### Exercise prompt:
Verbatim copy without images: return all of the data as it stands.

(Listed records)

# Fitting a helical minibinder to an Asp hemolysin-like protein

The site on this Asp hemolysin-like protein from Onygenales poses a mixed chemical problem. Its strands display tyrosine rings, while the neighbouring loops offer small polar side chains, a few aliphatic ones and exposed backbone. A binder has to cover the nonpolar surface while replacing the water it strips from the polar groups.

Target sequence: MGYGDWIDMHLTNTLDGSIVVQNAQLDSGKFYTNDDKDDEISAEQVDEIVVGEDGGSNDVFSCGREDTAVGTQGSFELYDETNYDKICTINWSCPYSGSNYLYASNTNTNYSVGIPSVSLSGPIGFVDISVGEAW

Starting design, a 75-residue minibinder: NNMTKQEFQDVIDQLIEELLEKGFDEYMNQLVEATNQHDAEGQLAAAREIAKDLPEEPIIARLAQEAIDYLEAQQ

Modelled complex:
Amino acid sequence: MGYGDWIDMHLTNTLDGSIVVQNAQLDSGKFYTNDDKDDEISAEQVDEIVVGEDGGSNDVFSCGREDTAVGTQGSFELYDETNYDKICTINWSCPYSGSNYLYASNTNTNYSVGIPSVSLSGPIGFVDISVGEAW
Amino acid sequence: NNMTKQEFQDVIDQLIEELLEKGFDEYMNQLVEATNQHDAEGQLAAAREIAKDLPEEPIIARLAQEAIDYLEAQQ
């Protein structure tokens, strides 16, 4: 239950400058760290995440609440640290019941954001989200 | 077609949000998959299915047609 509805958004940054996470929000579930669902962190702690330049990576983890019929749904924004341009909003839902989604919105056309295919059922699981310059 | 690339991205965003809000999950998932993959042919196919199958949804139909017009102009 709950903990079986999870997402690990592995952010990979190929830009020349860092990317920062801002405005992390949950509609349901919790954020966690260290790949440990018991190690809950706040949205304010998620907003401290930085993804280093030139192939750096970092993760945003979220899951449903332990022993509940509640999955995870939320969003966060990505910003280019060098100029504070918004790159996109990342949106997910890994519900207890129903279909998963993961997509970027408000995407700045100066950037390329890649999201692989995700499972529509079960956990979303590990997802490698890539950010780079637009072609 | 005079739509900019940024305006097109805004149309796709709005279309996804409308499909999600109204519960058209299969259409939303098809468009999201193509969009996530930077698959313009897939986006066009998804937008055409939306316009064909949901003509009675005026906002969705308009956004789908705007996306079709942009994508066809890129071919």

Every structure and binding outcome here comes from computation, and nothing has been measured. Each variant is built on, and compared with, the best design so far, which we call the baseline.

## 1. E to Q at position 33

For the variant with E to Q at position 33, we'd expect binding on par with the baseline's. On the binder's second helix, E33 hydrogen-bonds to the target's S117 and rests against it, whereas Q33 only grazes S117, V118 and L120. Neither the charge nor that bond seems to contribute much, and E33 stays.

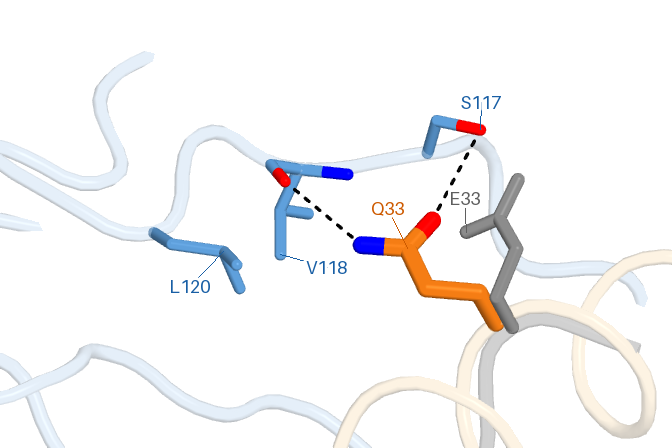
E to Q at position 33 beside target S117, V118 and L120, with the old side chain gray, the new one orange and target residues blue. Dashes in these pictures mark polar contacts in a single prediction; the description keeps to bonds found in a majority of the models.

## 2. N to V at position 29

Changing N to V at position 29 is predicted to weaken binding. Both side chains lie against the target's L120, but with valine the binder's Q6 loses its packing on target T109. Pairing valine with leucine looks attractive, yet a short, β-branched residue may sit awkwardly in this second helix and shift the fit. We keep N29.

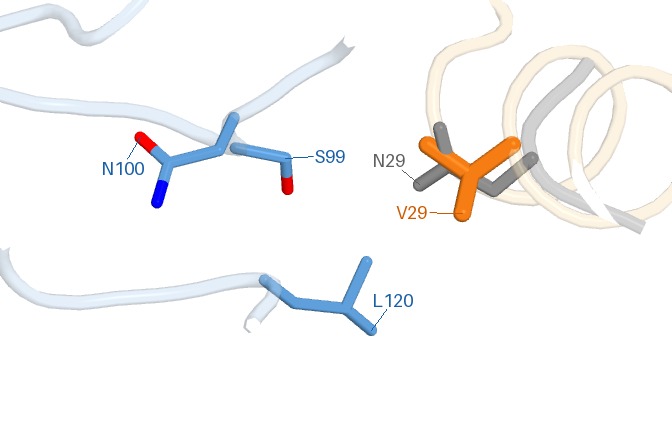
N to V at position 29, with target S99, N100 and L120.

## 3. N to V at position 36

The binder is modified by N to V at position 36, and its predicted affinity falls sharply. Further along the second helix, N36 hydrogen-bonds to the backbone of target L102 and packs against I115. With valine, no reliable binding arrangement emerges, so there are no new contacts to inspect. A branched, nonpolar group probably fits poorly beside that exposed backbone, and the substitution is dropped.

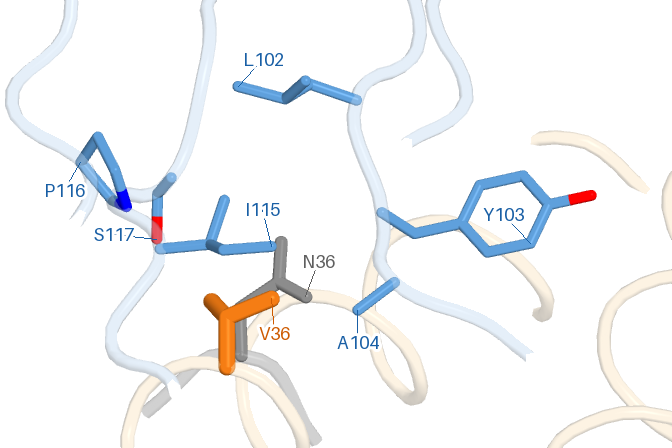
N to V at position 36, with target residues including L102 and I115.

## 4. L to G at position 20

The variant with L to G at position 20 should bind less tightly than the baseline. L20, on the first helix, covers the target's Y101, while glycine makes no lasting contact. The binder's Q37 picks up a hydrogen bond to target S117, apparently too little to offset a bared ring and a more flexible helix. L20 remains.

(End Listed records)

### Problem solution:
# Fitting a helical minibinder to an Asp hemolysin-like protein

The site on this Asp hemolysin-like protein from Onygenales poses a mixed chemical problem. Its strands display tyrosine rings, while the neighbouring loops offer small polar side chains, a few aliphatic ones and exposed backbone. A binder has to cover the nonpolar surface while replacing the water it strips from the polar groups.

Target sequence: MGYGDWIDMHLTNTLDGSIVVQNAQLDSGKFYTNDDKDDEISAEQVDEIVVGEDGGSNDVFSCGREDTAVGTQGSFELYDETNYDKICTINWSCPYSGSNYLYASNTNTNYSVGIPSVSLSGPIGFVDISVGEAW

Starting design, a 75-residue minibinder: NNMTKQEFQDVIDQLIEELLEKGFDEYMNQLVEATNQHDAEGQLAAAREIAKDLPEEPIIARLAQEAIDYLEAQQ

Modelled complex:
Amino acid sequence: MGYGDWIDMHLTNTLDGSIVVQNAQLDSGKFYTNDDKDDEISAEQVDEIVVGEDGGSNDVFSCGREDTAVGTQGSFELYDETNYDKICTINWSCPYSGSNYLYASNTNTNYSVGIPSVSLSGPIGFVDISVGEAW
Amino acid sequence: NNMTKQEFQDVIDQLIEELLEKGFDEYMNQLVEATNQHDAEGQLAAAREIAKDLPEEPIIARLAQEAIDYLEAQQ
């Protein structure tokens, strides 16, 4: 239950400058760290995440609440640290019941954001989200 | 077609949000998959299915047609 509805958004940054996470929000579930669902962190702690330049990576983890019929749904924004341009909003839902989604919105056309295919059922699981310059 | 690339991205965003809000999950998932993959042919196919199958949804139909017009102009 709950903990079986999870997402690990592995952010990979190929830009020349860092990317920062801002405005992390949950509609349901919790954020966690260290790949440990018991190690809950706040949205304010998620907003401290930085993804280093030139192939750096970092993760945003979220899951449903332990022993509940509640999955995870939320969003966060990505910003280019060098100029504070918004790159996109990342949106997910890994519900207890129903279909998963993961997509970027408000995407700045100066950037390329890649999201692989995700499972529509079960956990979303590990997802490698890539950010780079637009072609 | 005079739509900019940024305006097109805004149309796709709005279309996804409308499909999600109204519960058209299969259409939303098809468009999201193509969009996530930077698959313009897939986006066009998804937008055409939306316009064909949901003509009675005026906002969705308009956004789908705007996306079709942009994508066809890129071919």

Every structure and binding outcome here comes from computation, and nothing has been measured. Each variant is built on, and compared with, the best design so far, which we call the baseline.

## 1. E to Q at position 33

For the variant with E to Q at position 33, we'd expect binding on par with the baseline's. On the binder's second helix, E33 hydrogen-bonds to the target's S117 and rests against it, whereas Q33 only grazes S117, V118 and L120. Neither the charge nor that bond seems to contribute much, and E33 stays.

E to Q at position 33 beside target S117, V118 and L120, with the old side chain gray, the new one orange and target residues blue. Dashes in these pictures mark polar contacts in a single prediction; the description keeps to bonds found in a majority of the models.

## 2. N to V at position 29

Changing N to V at position 29 is predicted to weaken binding. Both side chains lie against the target's L120, but with valine the binder's Q6 loses its packing on target T109. Pairing valine with leucine looks attractive, yet a short, β-branched residue may sit awkwardly in this second helix and shift the fit. We keep N29.

N to V at position 29, with target S99, N100 and L120.

## 3. N to V at position 36

The binder is modified by N to V at position 36, and its predicted affinity falls sharply. Further along the second helix, N36 hydrogen-bonds to the backbone of target L102 and packs against I115. With valine, no reliable binding arrangement emerges, so there are no new contacts to inspect. A branched, nonpolar group probably fits poorly beside that exposed backbone, and the substitution is dropped.

N to V at position 36, with target residues including L102 and I115.

## 4. L to G at position 20

The variant with L to G at position 20 should bind less tightly than the baseline. L20, on the first helix, covers the target's Y101, while glycine makes no lasting contact. The binder's Q37 picks up a hydrogen bond to target S117, apparently too little to offset a bared ring and a more flexible helix. L20 remains.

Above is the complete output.